(Excerpts from a dataset)
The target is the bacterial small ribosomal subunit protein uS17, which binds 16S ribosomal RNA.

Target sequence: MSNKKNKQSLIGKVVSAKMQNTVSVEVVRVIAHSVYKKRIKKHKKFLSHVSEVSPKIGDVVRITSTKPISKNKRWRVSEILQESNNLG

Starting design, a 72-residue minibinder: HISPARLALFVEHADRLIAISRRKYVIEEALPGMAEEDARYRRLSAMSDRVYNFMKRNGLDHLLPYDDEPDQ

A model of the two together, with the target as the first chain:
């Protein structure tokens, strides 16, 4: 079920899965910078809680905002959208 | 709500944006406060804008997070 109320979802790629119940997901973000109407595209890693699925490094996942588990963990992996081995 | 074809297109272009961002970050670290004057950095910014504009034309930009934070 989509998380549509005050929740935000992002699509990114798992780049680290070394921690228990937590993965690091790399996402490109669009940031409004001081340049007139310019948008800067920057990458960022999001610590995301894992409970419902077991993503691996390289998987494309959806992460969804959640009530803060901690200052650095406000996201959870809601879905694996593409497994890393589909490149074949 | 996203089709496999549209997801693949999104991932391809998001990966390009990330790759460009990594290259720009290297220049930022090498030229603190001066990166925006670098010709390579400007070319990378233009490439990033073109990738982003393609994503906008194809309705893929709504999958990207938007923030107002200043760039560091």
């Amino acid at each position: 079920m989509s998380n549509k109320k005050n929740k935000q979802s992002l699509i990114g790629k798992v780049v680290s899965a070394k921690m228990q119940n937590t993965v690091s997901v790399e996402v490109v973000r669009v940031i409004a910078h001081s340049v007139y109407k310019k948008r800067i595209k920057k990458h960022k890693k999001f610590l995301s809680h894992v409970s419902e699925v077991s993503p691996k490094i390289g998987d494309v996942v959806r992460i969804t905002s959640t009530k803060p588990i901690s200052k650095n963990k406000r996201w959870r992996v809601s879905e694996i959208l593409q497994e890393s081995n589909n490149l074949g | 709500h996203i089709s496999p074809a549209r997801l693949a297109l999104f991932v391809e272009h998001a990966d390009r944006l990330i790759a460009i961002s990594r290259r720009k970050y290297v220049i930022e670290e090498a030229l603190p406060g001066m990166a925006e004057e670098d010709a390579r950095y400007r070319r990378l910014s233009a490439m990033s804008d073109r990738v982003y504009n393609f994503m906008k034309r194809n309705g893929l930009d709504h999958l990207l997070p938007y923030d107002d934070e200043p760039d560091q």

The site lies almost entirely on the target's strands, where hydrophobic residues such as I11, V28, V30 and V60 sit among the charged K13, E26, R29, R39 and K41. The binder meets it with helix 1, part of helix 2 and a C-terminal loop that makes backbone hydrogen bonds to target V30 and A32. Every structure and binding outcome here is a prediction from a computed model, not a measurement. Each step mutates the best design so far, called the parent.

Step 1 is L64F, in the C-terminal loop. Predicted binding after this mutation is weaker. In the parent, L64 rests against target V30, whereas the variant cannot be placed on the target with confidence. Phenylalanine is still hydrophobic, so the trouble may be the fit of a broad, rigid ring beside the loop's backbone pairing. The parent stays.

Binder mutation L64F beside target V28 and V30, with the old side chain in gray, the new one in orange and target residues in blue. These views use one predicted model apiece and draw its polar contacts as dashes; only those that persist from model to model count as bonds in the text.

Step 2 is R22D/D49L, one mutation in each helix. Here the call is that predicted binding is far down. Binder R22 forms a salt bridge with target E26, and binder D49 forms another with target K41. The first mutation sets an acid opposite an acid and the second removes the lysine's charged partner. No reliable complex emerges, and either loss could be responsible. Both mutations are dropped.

YOUR GOAL: Lines from the entries that contain the string "chain" are what must be copied.

OUTPUT FOR THIS TASK:
A model of the two together, with the target as the first chain:
Binder mutation L64F beside target V28 and V30, with the old side chain in gray, the new one in orange and target residues in blue. These views use one predicted model apiece and draw its polar contacts as dashes; only those that persist from model to model count as bonds in the text.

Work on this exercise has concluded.